Interior - Radios and Components
Q: Factory Radio Identification
I am going to a swap meet this weekend but am not exactly sure how to identify a factory correct radio. Anyone have some codes?
A: Here are the numbers:
AM/FM (mono) Radios; (Model Number):
1967 Firebird AM/FM
1968 Firebird AM
1968 Firebird AM/FM
1967-1968 F AM Die-Cast Face Plate
1967-1968 F AM/FM Die-Cast Face Plate
1969 Firebird AM/FM
Content last modified: January 26, 2014 at 3:45 pm
Q: Radio Question
I’m about to buy an in-dash Kenwood AM/FM/Cass (KRC3006) and install a 6 CD changer in the glove box of my 1968 Firebird (with AC).
Any suggestions, comments, warnings before I buy the stuff and begin the install?
A: Before you lay your money down, I would be very careful and check into how the radio mounts into the dash. As you are probably aware by now, the 1967 and 1968 FIrebird radios differed greatly on the way they were mounted in the dash from most radios/cars of that era.
Most radios back then were mounted into the car by three mount points, the volume and tuner “styles” supported the front of the radio, and there was usually a bracket that supported the rear of the radio. In the 1967 and 1968 Firebirds, the radio actually has two tabs on the front of the radio, (one on each side), which are used to bolt the radio to the dash in the front. The volume and tuner “styles” do not in any way play a part in holding the radio in the dash.
Also be aware that the dashboards on these cars slope “back” which requires an “angled” face plate on the radio to “clean”
If the radio you wish to install is a generic radio, you probably will not be happy with home the radio fits in the dash.
Content last modified: January 24, 2014 at 10:52 pm
Q: Radio AM to AM/FM Conversion
Does anyone know how to install an am/fm factory radio into a 1968 firebird that originally had an am radio?
A: I don’t have any experience with the 1968 Firebird’s but if they are like the 1967’s, then the swap should be very easy. The mechanical mountings are the same between the AM and AM/FM radio. The electrical connections are also the same. It should be a drop in replacement.
Content last modified: January 24, 2014 at 10:54 pm
Q: AM/FM Stereo Adapter
Was there an option for an adapter to be plugged into an AM/FM Pontiac Stereo? If so, what did it do?
A: I just took my 1968 AM/FM radio to a local guy here in PA that is listed in Hemmings. He is an old radio “guru”, talked to him for almost 2 hours one day….he then pulled out I beleive the auxilliary plug for the stereo amp hook up and looked at the number of prong holes in there, he was able to confirm from this that the radio was indeed a Pontiac radio and a 1968.

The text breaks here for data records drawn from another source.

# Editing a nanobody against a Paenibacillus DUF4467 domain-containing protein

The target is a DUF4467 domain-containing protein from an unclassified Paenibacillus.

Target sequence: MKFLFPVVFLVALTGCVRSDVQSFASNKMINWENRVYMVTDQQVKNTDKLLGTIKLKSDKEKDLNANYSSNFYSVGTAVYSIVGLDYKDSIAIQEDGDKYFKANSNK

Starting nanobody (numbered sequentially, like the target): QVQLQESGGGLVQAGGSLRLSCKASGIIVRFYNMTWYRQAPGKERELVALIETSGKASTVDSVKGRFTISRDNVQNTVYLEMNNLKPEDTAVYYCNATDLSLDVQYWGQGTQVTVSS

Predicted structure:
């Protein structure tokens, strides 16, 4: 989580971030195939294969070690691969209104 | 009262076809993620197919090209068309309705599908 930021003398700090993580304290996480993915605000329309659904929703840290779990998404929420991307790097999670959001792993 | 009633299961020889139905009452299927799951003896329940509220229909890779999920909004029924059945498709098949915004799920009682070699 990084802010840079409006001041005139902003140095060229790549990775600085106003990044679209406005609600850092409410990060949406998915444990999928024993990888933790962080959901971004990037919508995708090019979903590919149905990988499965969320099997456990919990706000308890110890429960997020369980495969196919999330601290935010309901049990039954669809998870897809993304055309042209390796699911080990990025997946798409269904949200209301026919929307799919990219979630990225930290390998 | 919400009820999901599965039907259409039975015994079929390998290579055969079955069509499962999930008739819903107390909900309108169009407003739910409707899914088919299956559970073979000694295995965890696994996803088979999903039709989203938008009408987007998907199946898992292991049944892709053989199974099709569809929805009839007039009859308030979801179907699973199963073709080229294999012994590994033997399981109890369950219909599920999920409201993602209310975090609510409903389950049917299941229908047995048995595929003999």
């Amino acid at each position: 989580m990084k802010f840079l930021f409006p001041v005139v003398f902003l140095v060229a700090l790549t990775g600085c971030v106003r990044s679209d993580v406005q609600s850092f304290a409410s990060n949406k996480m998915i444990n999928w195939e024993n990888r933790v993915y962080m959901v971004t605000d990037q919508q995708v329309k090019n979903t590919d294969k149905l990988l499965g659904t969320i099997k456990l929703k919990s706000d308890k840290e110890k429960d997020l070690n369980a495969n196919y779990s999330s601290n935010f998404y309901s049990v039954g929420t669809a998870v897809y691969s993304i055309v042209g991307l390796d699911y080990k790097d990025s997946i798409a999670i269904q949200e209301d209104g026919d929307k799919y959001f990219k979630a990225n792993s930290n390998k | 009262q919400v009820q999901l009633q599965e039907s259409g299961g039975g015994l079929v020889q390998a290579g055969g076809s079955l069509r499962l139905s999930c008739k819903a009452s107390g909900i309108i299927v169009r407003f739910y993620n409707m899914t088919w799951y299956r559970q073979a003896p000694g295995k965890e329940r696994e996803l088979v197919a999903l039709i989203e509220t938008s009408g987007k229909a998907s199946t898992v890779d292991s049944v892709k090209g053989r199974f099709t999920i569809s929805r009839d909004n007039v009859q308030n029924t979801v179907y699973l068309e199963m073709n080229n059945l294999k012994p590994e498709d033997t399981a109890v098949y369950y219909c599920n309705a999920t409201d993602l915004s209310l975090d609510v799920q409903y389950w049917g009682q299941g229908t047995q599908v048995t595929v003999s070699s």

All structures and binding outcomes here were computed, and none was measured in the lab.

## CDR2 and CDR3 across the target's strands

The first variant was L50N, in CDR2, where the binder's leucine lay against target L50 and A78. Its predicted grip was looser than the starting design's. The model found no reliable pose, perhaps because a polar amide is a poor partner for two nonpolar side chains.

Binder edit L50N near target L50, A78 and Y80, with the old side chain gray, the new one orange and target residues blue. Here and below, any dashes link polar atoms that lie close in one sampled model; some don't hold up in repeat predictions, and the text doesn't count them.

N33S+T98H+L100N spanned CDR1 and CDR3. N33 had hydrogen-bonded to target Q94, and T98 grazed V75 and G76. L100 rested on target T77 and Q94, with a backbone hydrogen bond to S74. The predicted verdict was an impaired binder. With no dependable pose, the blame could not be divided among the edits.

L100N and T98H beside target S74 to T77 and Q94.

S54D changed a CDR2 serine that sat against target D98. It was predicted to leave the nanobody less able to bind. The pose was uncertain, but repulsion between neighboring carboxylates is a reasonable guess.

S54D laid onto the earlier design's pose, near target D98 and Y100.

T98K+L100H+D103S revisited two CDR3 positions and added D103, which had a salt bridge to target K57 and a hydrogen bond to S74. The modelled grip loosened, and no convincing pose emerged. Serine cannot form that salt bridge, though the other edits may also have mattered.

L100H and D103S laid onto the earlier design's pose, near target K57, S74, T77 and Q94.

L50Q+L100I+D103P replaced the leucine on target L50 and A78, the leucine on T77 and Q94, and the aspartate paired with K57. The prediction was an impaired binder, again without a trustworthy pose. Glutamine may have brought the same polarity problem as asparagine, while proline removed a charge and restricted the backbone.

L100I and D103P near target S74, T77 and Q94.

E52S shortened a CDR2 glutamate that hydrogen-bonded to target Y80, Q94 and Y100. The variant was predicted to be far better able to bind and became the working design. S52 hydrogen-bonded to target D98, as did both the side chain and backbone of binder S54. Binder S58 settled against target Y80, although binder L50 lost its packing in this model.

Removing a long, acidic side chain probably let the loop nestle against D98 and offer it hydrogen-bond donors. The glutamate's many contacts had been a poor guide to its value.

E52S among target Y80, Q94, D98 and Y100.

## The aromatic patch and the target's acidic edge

A: The guy is correct in the description of the “plug” in the Firebird radio. The factory supplied an am/fm radio with this shorting plug, which was removed at the dealer when the FM multiplex adapter was installed. This plug has a pin set up thats the same as an old vacuum tube,and has the controls for volume ,balance,and tone running thru it. When the multiplex adapter is installed by plugging into the socket where the plug was , it disables these functions in the radio and moves them to the adapter. The adapter adds the other side of the stereo signal to the 4 speaker system. This was the dealer installed setup for 1967 and 1968 on the Firebirds,however all other models could get a similar system as factory equiptment. I am looking for anyone that has or had the 1967 and 1968 stereo adapter.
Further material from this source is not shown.